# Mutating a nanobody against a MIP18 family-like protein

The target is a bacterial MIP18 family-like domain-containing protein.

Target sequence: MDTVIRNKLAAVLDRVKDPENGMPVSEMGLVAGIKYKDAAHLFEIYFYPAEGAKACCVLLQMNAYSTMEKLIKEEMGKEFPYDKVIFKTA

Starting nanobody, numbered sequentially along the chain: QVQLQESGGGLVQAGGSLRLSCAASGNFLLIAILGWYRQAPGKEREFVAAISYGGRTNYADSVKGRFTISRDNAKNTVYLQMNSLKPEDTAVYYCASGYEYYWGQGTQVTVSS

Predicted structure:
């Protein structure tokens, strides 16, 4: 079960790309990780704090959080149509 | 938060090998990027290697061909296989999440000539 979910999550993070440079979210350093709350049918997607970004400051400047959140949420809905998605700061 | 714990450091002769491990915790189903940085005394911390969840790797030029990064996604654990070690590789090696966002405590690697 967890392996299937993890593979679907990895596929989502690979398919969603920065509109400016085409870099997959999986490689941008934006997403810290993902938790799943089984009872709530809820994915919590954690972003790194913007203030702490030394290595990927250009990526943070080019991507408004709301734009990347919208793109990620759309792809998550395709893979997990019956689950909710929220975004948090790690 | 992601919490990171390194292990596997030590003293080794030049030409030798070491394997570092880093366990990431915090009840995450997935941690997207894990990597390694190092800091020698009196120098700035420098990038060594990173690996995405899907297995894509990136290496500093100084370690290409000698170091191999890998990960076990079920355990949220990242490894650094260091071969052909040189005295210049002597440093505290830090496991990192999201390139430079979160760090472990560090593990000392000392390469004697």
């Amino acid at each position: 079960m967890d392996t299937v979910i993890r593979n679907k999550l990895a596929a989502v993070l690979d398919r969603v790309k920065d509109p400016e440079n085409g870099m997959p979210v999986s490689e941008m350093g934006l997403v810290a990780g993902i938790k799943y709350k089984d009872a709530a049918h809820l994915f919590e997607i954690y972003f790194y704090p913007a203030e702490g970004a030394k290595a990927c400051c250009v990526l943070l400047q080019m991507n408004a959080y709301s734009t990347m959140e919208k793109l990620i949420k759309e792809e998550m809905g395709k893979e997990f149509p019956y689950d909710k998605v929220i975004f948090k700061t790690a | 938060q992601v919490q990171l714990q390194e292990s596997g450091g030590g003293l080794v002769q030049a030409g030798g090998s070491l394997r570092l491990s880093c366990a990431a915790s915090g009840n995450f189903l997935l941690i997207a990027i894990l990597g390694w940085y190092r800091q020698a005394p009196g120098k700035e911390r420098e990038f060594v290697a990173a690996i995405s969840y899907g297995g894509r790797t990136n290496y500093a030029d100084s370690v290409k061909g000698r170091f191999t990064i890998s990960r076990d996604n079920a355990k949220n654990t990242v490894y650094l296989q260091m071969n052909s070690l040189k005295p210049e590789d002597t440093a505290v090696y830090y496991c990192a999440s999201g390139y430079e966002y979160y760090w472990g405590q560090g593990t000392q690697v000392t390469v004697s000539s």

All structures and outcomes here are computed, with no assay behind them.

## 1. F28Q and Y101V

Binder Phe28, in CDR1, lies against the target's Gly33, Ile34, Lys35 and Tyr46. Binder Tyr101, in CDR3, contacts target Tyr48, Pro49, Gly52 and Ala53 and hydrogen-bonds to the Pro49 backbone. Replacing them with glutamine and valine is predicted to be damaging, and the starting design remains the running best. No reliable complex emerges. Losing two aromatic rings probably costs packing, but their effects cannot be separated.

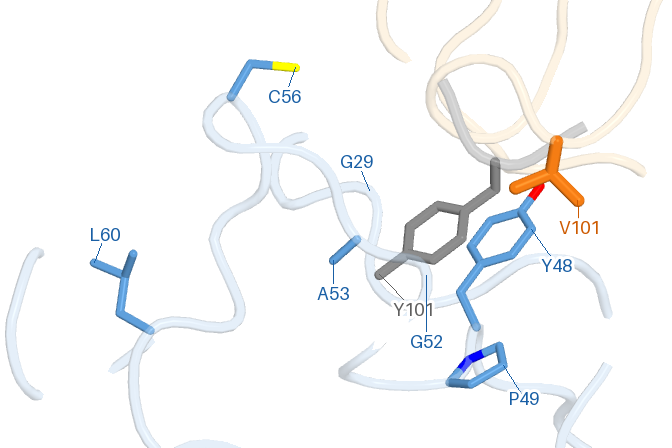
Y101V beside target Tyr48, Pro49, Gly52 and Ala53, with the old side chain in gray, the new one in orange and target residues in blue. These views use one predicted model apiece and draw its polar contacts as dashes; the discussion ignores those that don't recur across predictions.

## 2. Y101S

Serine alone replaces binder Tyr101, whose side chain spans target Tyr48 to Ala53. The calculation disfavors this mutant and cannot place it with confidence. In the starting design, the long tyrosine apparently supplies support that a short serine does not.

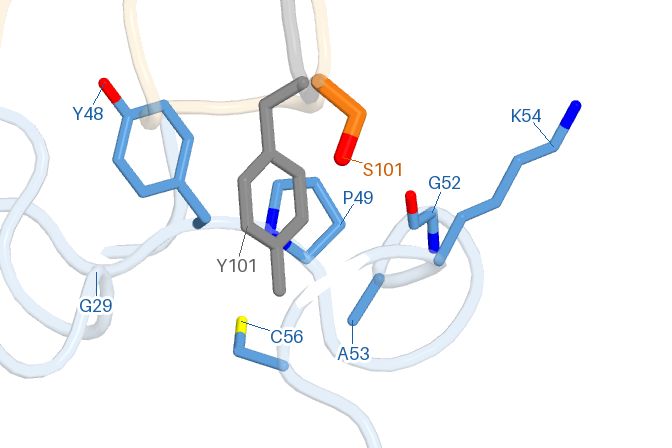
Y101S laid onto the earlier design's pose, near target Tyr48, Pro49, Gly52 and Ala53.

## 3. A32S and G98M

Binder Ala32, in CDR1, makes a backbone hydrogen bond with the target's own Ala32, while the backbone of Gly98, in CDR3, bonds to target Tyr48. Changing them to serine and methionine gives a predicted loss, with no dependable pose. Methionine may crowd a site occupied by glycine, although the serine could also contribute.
┄┄┄┄┄┄┄┄┄┄┄┄┄┄┄┄┄┄┄┄
Task brief: Retype, exactly and only, the lines from the one containing "Y101V beside target" through the end of the entries, both ends included, and omit all pictures.

Result for this task:
Y101V beside target Tyr48, Pro49, Gly52 and Ala53, with the old side chain in gray, the new one in orange and target residues in blue. These views use one predicted model apiece and draw its polar contacts as dashes; the discussion ignores those that don't recur across predictions.

## 2. Y101S

Serine alone replaces binder Tyr101, whose side chain spans target Tyr48 to Ala53. The calculation disfavors this mutant and cannot place it with confidence. In the starting design, the long tyrosine apparently supplies support that a short serine does not.

Y101S laid onto the earlier design's pose, near target Tyr48, Pro49, Gly52 and Ala53.

## 3. A32S and G98M

Binder Ala32, in CDR1, makes a backbone hydrogen bond with the target's own Ala32, while the backbone of Gly98, in CDR3, bonds to target Tyr48. Changing them to serine and methionine gives a predicted loss, with no dependable pose. Methionine may crowd a site occupied by glycine, although the serine could also contribute.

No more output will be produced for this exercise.